Cette observation, François l’avait glissée peu avant l’été, sous la forme d’une boutade en plein milieu d’une audience dans laquelle il parlait du « véritable scandale de la disparité » entre hommes et femmes, mettant en garde contre la « fausseté » de ceux qui voient dans l’émancipation de la femme la cause de la crise de l’institution maritale. « C’est une forme de machisme, dont le but a toujours été de dominer la femme. Nous risquons de commettre la même bévue qu’Adam, lorsque Dieu lui a dit: ‘Mais pourquoi as-tu mangé la pomme?’ et qu’il a répondu: ‘C’est la femme qui me l’a donnée.’ C’est toujours la faute de la femme. Pauvres femmes!
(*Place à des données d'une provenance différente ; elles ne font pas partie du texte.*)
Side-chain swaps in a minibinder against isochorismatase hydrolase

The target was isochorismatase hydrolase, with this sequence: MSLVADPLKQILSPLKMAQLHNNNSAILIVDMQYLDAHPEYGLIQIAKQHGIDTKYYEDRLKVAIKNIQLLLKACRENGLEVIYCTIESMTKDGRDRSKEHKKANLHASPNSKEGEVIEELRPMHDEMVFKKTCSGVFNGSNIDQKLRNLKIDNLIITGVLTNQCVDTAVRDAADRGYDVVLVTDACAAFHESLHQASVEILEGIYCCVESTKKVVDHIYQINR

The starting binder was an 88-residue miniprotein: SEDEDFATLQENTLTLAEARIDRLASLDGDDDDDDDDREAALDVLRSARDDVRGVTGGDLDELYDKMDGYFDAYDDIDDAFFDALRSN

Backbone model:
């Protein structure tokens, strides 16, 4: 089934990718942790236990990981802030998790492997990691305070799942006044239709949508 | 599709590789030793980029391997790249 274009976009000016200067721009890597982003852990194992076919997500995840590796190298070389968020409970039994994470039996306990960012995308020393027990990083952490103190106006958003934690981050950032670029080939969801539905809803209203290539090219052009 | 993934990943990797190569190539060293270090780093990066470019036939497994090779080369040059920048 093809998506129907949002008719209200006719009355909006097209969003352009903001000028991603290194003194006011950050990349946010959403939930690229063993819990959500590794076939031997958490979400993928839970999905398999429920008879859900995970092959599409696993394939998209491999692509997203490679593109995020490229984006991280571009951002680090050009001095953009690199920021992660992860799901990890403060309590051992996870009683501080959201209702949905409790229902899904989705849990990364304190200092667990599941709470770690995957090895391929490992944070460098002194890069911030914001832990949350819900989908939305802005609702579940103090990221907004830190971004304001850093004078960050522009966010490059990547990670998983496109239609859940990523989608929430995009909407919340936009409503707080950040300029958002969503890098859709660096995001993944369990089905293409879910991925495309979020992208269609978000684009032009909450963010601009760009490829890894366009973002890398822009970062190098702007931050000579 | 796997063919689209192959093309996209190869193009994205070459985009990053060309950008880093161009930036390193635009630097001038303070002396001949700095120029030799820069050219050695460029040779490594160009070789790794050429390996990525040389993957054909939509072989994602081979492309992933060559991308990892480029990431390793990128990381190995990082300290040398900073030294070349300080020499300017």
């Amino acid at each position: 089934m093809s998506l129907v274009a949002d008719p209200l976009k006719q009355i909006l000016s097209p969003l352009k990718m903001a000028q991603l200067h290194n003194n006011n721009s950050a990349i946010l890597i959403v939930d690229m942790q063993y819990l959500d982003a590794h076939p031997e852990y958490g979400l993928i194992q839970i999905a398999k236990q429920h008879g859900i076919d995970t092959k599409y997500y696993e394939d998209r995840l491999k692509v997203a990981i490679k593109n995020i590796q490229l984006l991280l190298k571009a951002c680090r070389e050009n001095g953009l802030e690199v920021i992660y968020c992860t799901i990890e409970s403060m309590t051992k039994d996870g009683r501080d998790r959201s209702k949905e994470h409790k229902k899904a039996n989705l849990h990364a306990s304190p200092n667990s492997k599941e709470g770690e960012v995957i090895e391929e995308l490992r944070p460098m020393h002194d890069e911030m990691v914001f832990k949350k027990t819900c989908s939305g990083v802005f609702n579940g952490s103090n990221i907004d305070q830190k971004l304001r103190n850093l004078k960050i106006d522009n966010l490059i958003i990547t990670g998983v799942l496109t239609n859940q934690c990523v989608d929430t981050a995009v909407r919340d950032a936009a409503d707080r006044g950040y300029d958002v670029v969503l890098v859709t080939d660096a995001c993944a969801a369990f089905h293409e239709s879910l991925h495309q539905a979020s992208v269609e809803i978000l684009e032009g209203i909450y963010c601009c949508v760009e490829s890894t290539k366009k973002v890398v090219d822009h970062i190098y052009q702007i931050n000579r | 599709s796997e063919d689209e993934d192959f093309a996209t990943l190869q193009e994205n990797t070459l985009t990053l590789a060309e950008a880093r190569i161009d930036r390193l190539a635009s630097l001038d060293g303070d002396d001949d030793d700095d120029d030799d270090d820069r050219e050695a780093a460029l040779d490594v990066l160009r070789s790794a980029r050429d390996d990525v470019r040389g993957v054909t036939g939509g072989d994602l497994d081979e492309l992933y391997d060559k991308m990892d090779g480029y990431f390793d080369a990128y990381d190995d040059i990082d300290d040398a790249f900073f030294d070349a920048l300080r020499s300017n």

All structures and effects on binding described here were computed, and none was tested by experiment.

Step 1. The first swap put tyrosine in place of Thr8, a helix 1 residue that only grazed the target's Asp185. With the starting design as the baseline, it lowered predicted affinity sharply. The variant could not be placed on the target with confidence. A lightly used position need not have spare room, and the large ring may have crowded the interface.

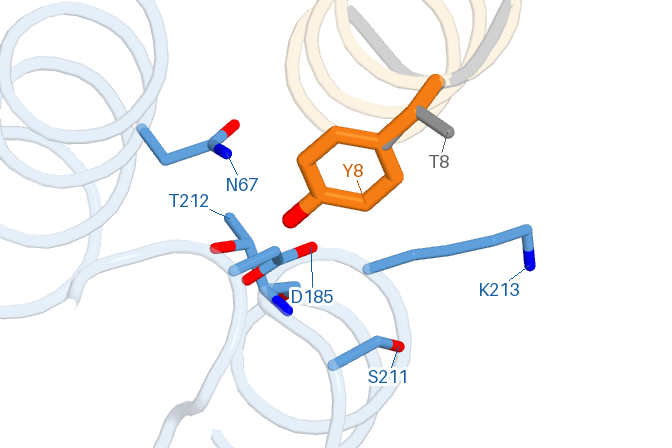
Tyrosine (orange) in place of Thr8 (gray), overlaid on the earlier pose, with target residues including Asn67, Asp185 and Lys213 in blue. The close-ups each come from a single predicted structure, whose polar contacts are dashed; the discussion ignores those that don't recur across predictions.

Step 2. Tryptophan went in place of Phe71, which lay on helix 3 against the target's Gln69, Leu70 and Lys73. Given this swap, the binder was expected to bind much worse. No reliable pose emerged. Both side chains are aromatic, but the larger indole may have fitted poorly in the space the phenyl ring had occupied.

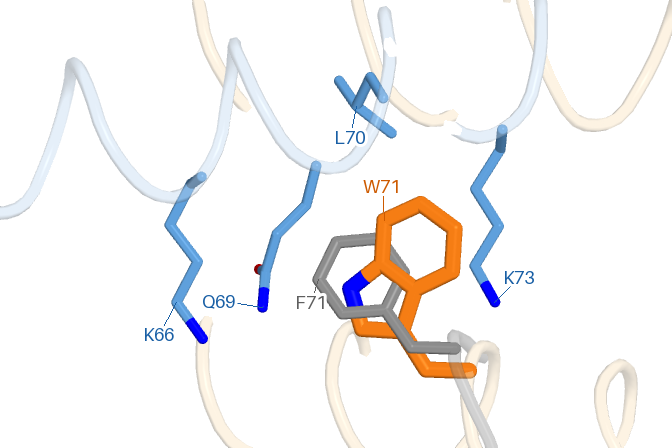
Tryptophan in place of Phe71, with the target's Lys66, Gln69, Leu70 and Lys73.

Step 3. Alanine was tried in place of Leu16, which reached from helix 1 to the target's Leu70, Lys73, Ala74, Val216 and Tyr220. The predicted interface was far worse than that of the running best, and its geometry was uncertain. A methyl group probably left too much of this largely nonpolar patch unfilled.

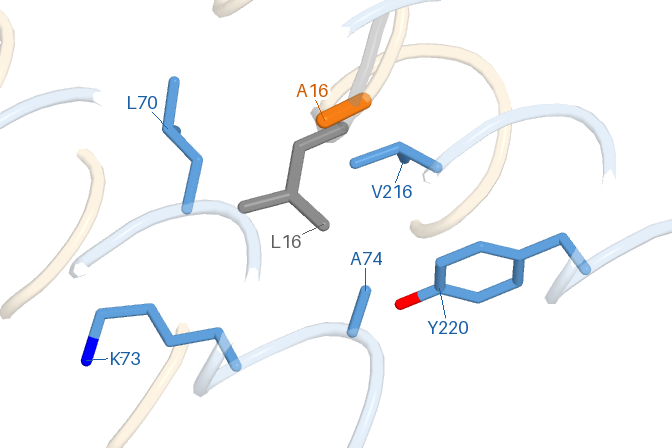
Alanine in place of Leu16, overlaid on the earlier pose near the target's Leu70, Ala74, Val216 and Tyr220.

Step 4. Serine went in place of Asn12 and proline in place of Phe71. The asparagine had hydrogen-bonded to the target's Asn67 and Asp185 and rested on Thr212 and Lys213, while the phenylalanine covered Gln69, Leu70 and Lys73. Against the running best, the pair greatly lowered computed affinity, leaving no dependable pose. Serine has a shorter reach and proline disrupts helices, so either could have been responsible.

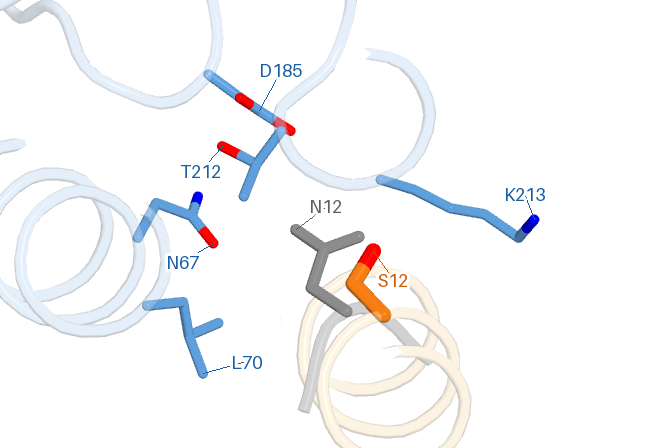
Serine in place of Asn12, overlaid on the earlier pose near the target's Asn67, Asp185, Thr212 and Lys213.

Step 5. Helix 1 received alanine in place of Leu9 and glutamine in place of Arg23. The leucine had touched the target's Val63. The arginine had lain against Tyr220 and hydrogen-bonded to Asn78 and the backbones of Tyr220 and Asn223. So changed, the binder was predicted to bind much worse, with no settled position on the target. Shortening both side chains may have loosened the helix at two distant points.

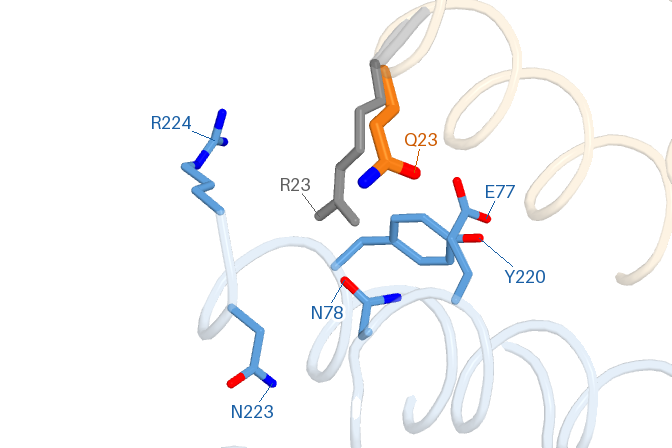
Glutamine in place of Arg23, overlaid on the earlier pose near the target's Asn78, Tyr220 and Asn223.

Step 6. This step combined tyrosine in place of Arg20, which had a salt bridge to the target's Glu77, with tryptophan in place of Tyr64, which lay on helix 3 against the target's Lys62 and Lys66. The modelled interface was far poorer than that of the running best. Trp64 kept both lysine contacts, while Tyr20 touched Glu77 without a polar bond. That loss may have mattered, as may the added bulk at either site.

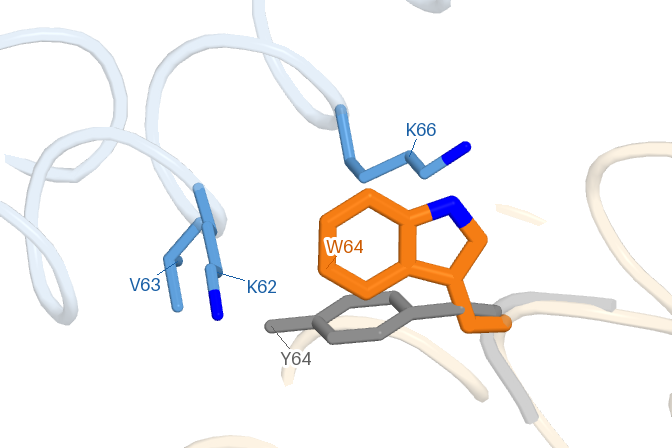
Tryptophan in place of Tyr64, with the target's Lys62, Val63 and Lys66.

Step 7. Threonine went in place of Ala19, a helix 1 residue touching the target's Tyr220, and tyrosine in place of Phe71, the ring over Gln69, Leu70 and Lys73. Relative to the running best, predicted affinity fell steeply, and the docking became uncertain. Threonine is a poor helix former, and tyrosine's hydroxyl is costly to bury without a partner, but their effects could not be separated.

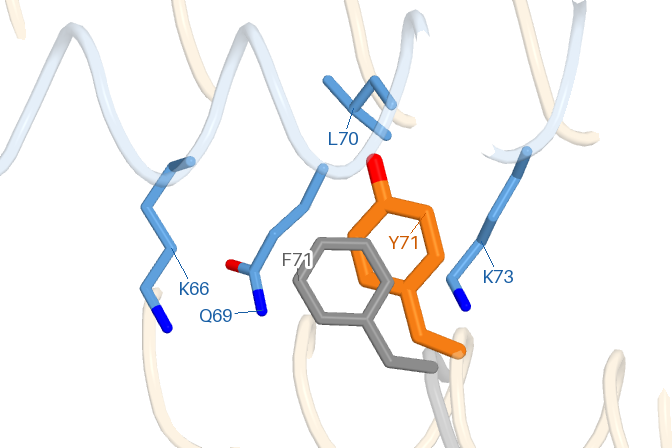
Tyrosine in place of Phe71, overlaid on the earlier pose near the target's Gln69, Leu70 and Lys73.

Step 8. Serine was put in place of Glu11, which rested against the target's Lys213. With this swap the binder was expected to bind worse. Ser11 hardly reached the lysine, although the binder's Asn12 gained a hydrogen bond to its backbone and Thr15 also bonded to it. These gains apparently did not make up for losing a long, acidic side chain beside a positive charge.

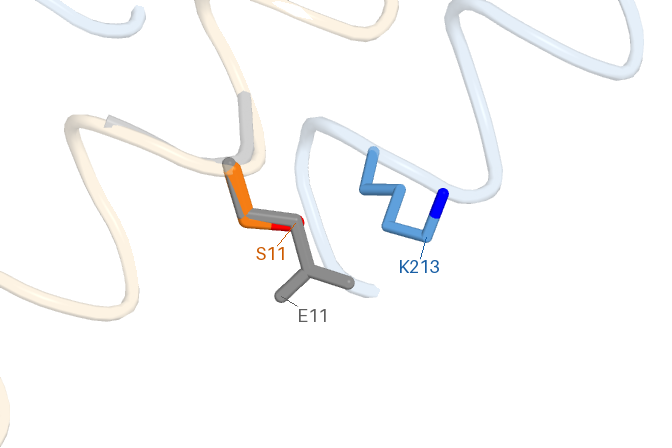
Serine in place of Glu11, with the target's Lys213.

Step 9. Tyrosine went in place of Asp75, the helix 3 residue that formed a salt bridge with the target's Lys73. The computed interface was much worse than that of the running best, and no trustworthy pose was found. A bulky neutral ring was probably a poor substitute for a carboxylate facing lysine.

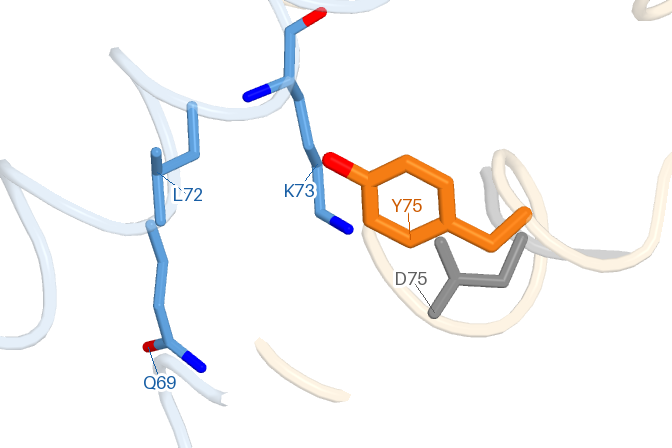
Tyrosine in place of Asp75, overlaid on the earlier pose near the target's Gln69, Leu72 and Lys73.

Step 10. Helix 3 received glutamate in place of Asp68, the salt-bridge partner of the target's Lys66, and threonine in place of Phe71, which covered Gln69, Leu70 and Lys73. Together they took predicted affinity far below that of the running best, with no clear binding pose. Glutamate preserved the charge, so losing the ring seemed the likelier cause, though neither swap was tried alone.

Nous devons les défendre! »
http://www.huffingtonpost.fr/2015/09/17/pape-francois-eve-adam-bible_n_8152988.html
Qui dit que les femmes sont sous estimées dans l’Église? S’il n’y a pas de femmes Prêtres, il y a tout de même des femmes avec d’autres responsabilités, qui ne sont pas les moindres, tout est question de l’apostolat et de la fidélité à sa vocation.
Mais si la vocation d’une femme est de servir le peuple de Dieu comme prêtre, comment peut-elle être fidèle à sa vocation?
Toujours le même problème pour les femmes et la même illusion des hommes d’Église! Qui leur aurait donné à eux seuls, entre eux seuls, et pour tous les temps, la vocation de décréter quelle est la vocation de LA Femme, sur base d’une féminité qu’ils fantasment plus ou moins et qu’ils enferment dans une Théologie de la Femme où les femmes bien vivantes et réelles n’ont pas part? On est loin de l’affirmation de l’égale la dignité du couple biblique…loin de la co-responsabilité baptismale des chrétiennes et chrétiens. On est loin bien loin de la parité que femmes et hommes cherchent à vivre aujourd’hui, en s’émerveillant déjà de ce qu’elle apporte!
Good to see a talent at work. I can’t match that.
Chère Odette, C’est avec une certaine douleur que je lis tes réflexions parce qu’elles sont le reflet de grandes vérités et de souffrances vécues dans notre Église. Je rêve de ministères variés mis en exercice dans la communauté sans égard au sexe ou à l’orientation sexuelle. Je rêve aussi que ces ministères soient repensés complètement parce qu’ils sont façonnés sur le modèle de l’Ancien Testament et sont trop loin de l’Évangile. Peut-être que la présence des femmes contribueraient à les évangéliser.